Les Savill

Personal information
- Full name: Leslie Austin Savill
- Born: 30 June 1935 (age 91) Brentwood, Essex, England
- Batting: Right-handed

Domestic team information
- 1953–1961: Essex
- 1964: Devon

Career statistics
| Competition | First-class |
| Matches | 125 |
| Runs scored | 3,919 |
| Batting average | 21.29 |
| 100s/50s | 4/15 |
| Top score | 115 |
| Balls bowled | 12 |
| Wickets | 1 |
| Bowling average | 26.00 |
| 5 wickets in innings | – |
| 10 wickets in match | – |
| Best bowling | 1/26 |
| Catches/stumpings | 50/– |
- Source: Cricinfo, 21 April 2011

= Les Savill =

English cricketer

Leslie 'Les' Austin Savill (born 30 June 1935) is a former English cricketer. Savill was a right-handed batsman whose bowling style is unknown. He was born in Brentwood, Essex.

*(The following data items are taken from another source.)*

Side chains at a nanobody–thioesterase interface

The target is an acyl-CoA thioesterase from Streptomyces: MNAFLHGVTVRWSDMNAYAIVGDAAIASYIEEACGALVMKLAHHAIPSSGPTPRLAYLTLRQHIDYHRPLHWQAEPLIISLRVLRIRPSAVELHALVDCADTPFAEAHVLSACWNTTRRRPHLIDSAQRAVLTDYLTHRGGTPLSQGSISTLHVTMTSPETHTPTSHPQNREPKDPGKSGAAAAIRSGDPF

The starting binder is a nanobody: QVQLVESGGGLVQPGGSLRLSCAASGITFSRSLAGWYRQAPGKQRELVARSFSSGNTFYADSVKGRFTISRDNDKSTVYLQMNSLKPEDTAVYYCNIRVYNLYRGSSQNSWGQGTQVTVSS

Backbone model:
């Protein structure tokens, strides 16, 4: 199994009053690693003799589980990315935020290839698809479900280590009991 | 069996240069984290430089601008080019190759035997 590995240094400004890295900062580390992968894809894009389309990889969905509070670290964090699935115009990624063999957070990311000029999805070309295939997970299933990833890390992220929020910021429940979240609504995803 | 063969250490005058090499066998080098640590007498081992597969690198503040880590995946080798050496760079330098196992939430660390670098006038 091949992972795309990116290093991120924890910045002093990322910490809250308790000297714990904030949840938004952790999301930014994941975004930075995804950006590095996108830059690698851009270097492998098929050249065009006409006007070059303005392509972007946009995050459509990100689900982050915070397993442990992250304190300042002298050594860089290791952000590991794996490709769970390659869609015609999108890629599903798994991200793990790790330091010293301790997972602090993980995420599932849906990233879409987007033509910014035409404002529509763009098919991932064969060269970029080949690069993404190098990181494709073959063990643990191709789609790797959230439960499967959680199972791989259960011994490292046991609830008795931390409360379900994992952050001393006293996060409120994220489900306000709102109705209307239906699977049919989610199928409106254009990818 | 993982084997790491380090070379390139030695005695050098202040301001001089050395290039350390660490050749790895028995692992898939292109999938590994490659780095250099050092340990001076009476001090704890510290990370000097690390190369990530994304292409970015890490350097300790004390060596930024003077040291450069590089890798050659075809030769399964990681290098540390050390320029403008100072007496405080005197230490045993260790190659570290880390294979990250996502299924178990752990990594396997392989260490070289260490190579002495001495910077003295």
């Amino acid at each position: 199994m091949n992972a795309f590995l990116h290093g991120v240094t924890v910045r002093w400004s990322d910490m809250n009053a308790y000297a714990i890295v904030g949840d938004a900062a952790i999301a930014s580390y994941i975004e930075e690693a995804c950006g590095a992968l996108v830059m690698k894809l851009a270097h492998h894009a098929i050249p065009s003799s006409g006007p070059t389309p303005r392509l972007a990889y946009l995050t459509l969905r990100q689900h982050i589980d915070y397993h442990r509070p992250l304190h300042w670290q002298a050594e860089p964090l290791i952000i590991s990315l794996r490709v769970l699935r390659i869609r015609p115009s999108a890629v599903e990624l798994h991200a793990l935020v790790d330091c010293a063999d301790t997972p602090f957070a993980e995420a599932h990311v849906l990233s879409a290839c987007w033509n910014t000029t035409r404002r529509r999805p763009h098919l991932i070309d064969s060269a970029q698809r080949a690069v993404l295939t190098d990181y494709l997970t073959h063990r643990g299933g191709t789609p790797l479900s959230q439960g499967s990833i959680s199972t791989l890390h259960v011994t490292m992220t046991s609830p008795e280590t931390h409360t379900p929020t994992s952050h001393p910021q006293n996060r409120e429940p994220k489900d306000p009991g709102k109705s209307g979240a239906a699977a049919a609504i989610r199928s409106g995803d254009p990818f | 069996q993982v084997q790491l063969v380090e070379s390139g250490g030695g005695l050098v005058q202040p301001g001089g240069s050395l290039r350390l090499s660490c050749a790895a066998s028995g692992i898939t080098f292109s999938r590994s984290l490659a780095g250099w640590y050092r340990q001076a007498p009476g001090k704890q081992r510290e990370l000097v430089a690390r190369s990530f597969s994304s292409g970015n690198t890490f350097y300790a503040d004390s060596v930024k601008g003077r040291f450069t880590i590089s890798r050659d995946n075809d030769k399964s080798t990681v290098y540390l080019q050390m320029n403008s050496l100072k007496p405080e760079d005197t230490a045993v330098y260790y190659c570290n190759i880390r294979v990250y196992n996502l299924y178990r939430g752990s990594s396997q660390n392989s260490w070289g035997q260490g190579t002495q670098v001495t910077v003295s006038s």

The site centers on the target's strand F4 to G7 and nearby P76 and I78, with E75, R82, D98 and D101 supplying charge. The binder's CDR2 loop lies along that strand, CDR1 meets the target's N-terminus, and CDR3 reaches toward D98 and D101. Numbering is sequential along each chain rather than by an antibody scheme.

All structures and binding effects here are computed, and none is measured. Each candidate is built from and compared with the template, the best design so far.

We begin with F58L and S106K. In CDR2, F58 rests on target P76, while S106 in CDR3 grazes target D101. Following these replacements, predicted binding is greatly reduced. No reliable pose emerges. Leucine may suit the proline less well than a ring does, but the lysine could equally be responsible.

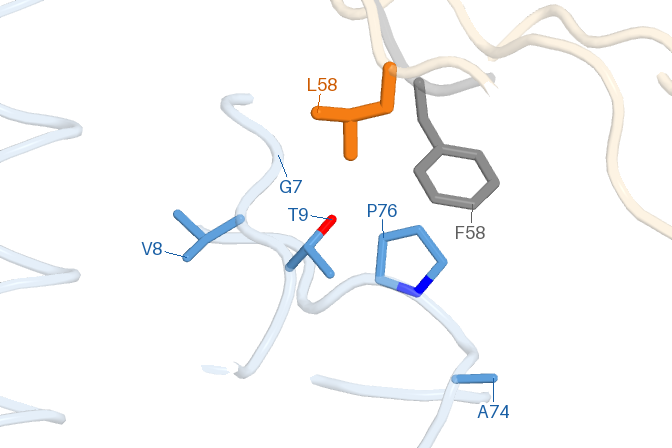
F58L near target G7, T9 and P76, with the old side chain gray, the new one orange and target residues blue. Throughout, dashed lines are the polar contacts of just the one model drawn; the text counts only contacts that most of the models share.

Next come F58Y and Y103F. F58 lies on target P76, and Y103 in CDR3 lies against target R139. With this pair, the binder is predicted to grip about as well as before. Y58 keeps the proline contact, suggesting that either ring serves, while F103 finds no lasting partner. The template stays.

Savill made his first-class debut for Essex against Glamorgan in the 1953 County Championship. He played first-class cricket for Essex more from 1953 to 1961, making 125 appearances, with his final appearance coming against Surrey. In his 125 appearances for the county, he scored 3,919 runs at a batting average of 21.29, with fifteen half centuries, four centuries and a high score of 115. His highest first-class score came against Cambridge University in 1959. Savill passed 1,000 runs for a season once, in 1959 when he scored 1,197 runs at an average of 32.35. His only first-class wicket was George Dews, who he dismissed for 130 when Essex played Worcestershire in 1959. His only bowling innings, which consisted of 2 overs was expensive, costing 26 runs.

Following the end of his first-class career, he played a single Minor Counties Championship match for Devon in 1964 against Berkshire.